Records provided below:

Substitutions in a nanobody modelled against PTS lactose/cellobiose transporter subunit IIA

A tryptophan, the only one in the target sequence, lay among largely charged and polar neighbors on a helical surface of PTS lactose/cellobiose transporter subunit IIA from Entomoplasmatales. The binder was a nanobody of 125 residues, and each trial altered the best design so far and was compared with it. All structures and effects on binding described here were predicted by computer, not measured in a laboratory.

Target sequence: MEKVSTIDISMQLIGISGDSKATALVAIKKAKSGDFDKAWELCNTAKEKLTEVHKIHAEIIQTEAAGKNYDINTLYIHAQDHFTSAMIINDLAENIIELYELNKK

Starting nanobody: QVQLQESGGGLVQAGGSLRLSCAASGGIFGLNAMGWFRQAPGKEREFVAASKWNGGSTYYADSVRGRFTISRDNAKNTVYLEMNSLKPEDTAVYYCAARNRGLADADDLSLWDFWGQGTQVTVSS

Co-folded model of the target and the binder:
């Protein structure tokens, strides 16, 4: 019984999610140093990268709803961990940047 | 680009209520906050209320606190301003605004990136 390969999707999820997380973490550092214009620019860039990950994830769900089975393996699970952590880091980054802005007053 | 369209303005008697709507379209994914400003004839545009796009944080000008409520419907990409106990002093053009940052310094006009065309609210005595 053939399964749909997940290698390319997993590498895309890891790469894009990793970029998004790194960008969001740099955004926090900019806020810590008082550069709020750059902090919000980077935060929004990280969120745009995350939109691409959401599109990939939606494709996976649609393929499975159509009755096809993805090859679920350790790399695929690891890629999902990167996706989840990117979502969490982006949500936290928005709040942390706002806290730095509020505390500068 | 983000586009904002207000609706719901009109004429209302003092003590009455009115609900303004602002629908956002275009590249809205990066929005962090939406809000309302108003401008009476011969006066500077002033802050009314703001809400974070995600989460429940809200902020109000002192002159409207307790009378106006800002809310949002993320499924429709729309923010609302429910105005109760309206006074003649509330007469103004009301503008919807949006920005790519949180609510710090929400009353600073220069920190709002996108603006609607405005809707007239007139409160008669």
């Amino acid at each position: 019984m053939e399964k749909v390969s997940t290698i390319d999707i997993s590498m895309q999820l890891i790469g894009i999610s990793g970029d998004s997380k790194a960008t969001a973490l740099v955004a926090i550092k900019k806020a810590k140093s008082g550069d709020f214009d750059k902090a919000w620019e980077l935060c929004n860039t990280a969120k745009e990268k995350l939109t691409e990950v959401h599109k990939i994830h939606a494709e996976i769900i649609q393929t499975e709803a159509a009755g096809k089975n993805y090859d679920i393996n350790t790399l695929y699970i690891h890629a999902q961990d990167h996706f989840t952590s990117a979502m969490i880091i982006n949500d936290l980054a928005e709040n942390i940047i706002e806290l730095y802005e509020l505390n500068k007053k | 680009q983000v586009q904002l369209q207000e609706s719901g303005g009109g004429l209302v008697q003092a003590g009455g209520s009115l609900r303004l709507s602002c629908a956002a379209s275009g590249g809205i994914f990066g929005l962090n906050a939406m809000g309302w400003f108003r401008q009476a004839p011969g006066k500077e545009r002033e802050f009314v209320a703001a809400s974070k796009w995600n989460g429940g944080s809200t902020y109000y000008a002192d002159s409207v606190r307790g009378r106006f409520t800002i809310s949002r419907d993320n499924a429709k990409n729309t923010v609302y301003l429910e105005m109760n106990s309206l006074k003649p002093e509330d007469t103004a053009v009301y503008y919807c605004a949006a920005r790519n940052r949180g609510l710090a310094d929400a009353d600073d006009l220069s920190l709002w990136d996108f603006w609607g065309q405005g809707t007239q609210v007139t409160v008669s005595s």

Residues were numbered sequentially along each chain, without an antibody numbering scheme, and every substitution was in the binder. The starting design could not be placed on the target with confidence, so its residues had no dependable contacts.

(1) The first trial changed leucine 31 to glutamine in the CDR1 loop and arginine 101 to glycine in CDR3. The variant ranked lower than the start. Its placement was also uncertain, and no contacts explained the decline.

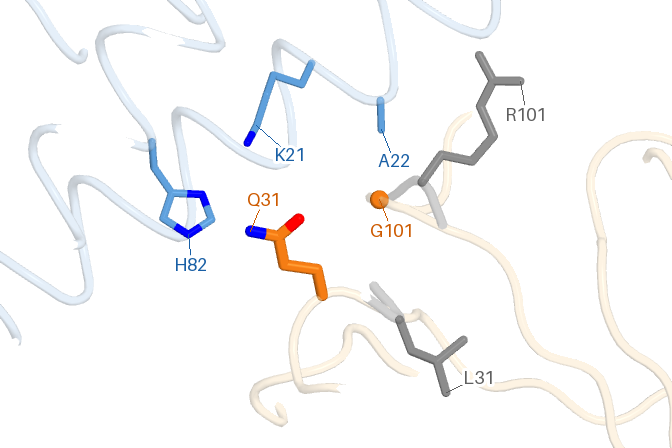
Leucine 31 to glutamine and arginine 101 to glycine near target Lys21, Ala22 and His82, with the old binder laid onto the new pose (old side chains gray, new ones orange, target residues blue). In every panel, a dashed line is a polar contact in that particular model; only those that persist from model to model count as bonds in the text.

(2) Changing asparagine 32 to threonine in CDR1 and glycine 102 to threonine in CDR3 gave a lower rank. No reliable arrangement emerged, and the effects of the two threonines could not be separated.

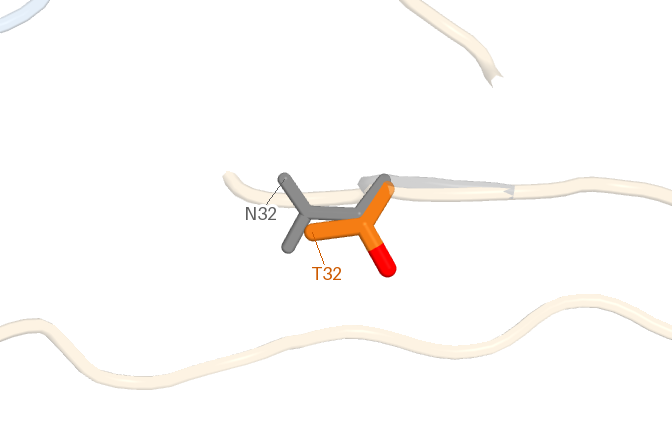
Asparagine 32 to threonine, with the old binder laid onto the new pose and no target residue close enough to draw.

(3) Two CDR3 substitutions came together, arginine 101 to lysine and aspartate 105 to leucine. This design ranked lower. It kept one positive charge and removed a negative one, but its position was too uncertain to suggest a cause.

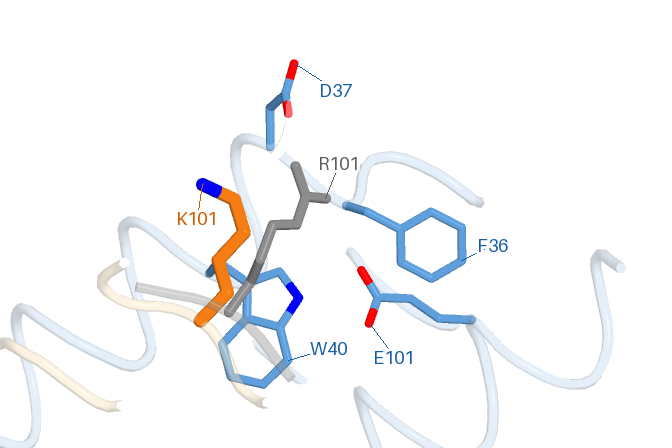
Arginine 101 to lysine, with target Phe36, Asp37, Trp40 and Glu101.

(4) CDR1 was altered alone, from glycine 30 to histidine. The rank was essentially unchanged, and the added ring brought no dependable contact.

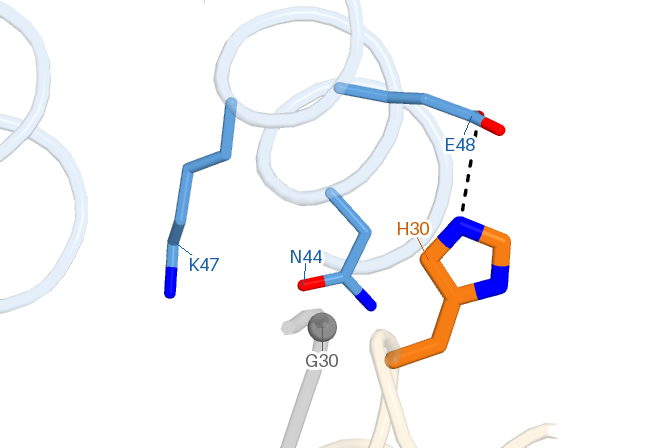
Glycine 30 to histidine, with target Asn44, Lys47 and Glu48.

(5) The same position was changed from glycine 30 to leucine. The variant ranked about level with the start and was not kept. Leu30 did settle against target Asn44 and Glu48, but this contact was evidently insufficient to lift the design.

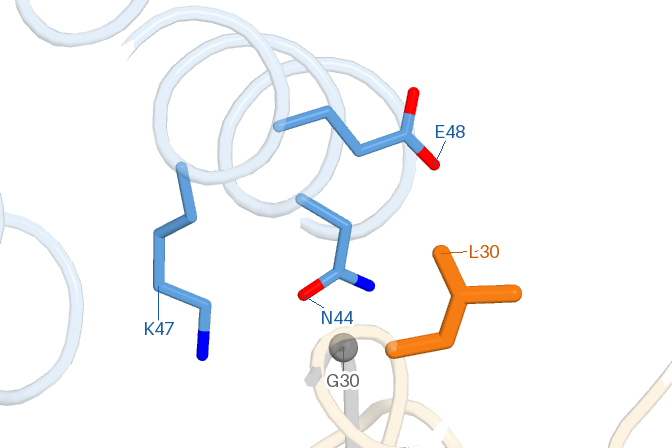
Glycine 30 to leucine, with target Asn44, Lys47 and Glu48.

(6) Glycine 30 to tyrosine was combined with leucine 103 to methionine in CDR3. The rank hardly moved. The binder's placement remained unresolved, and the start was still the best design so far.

End of Records provided.

## Task goal
Having removed the pictures, write out the records exactly as they stand.

## Task output
Substitutions in a nanobody modelled against PTS lactose/cellobiose transporter subunit IIA

A tryptophan, the only one in the target sequence, lay among largely charged and polar neighbors on a helical surface of PTS lactose/cellobiose transporter subunit IIA from Entomoplasmatales. The binder was a nanobody of 125 residues, and each trial altered the best design so far and was compared with it. All structures and effects on binding described here were predicted by computer, not measured in a laboratory.

Target sequence: MEKVSTIDISMQLIGISGDSKATALVAIKKAKSGDFDKAWELCNTAKEKLTEVHKIHAEIIQTEAAGKNYDINTLYIHAQDHFTSAMIINDLAENIIELYELNKK

Starting nanobody: QVQLQESGGGLVQAGGSLRLSCAASGGIFGLNAMGWFRQAPGKEREFVAASKWNGGSTYYADSVRGRFTISRDNAKNTVYLEMNSLKPEDTAVYYCAARNRGLADADDLSLWDFWGQGTQVTVSS

Co-folded model of the target and the binder:
């Protein structure tokens, strides 16, 4: 019984999610140093990268709803961990940047 | 680009209520906050209320606190301003605004990136 390969999707999820997380973490550092214009620019860039990950994830769900089975393996699970952590880091980054802005007053 | 369209303005008697709507379209994914400003004839545009796009944080000008409520419907990409106990002093053009940052310094006009065309609210005595 053939399964749909997940290698390319997993590498895309890891790469894009990793970029998004790194960008969001740099955004926090900019806020810590008082550069709020750059902090919000980077935060929004990280969120745009995350939109691409959401599109990939939606494709996976649609393929499975159509009755096809993805090859679920350790790399695929690891890629999902990167996706989840990117979502969490982006949500936290928005709040942390706002806290730095509020505390500068 | 983000586009904002207000609706719901009109004429209302003092003590009455009115609900303004602002629908956002275009590249809205990066929005962090939406809000309302108003401008009476011969006066500077002033802050009314703001809400974070995600989460429940809200902020109000002192002159409207307790009378106006800002809310949002993320499924429709729309923010609302429910105005109760309206006074003649509330007469103004009301503008919807949006920005790519949180609510710090929400009353600073220069920190709002996108603006609607405005809707007239007139409160008669």
């Amino acid at each position: 019984m053939e399964k749909v390969s997940t290698i390319d999707i997993s590498m895309q999820l890891i790469g894009i999610s990793g970029d998004s997380k790194a960008t969001a973490l740099v955004a926090i550092k900019k806020a810590k140093s008082g550069d709020f214009d750059k902090a919000w620019e980077l935060c929004n860039t990280a969120k745009e990268k995350l939109t691409e990950v959401h599109k990939i994830h939606a494709e996976i769900i649609q393929t499975e709803a159509a009755g096809k089975n993805y090859d679920i393996n350790t790399l695929y699970i690891h890629a999902q961990d990167h996706f989840t952590s990117a979502m969490i880091i982006n949500d936290l980054a928005e709040n942390i940047i706002e806290l730095y802005e509020l505390n500068k007053k | 680009q983000v586009q904002l369209q207000e609706s719901g303005g009109g004429l209302v008697q003092a003590g009455g209520s009115l609900r303004l709507s602002c629908a956002a379209s275009g590249g809205i994914f990066g929005l962090n906050a939406m809000g309302w400003f108003r401008q009476a004839p011969g006066k500077e545009r002033e802050f009314v209320a703001a809400s974070k796009w995600n989460g429940g944080s809200t902020y109000y000008a002192d002159s409207v606190r307790g009378r106006f409520t800002i809310s949002r419907d993320n499924a429709k990409n729309t923010v609302y301003l429910e105005m109760n106990s309206l006074k003649p002093e509330d007469t103004a053009v009301y503008y919807c605004a949006a920005r790519n940052r949180g609510l710090a310094d929400a009353d600073d006009l220069s920190l709002w990136d996108f603006w609607g065309q405005g809707t007239q609210v007139t409160v008669s005595s």

Residues were numbered sequentially along each chain, without an antibody numbering scheme, and every substitution was in the binder. The starting design could not be placed on the target with confidence, so its residues had no dependable contacts.

(1) The first trial changed leucine 31 to glutamine in the CDR1 loop and arginine 101 to glycine in CDR3. The variant ranked lower than the start. Its placement was also uncertain, and no contacts explained the decline.

Leucine 31 to glutamine and arginine 101 to glycine near target Lys21, Ala22 and His82, with the old binder laid onto the new pose (old side chains gray, new ones orange, target residues blue). In every panel, a dashed line is a polar contact in that particular model; only those that persist from model to model count as bonds in the text.

(2) Changing asparagine 32 to threonine in CDR1 and glycine 102 to threonine in CDR3 gave a lower rank. No reliable arrangement emerged, and the effects of the two threonines could not be separated.

Asparagine 32 to threonine, with the old binder laid onto the new pose and no target residue close enough to draw.

(3) Two CDR3 substitutions came together, arginine 101 to lysine and aspartate 105 to leucine. This design ranked lower. It kept one positive charge and removed a negative one, but its position was too uncertain to suggest a cause.

Arginine 101 to lysine, with target Phe36, Asp37, Trp40 and Glu101.

(4) CDR1 was altered alone, from glycine 30 to histidine. The rank was essentially unchanged, and the added ring brought no dependable contact.

Glycine 30 to histidine, with target Asn44, Lys47 and Glu48.

(5) The same position was changed from glycine 30 to leucine. The variant ranked about level with the start and was not kept. Leu30 did settle against target Asn44 and Glu48, but this contact was evidently insufficient to lift the design.

Glycine 30 to leucine, with target Asn44, Lys47 and Glu48.

(6) Glycine 30 to tyrosine was combined with leucine 103 to methionine in CDR3. The rank hardly moved. The binder's placement remained unresolved, and the start was still the best design so far.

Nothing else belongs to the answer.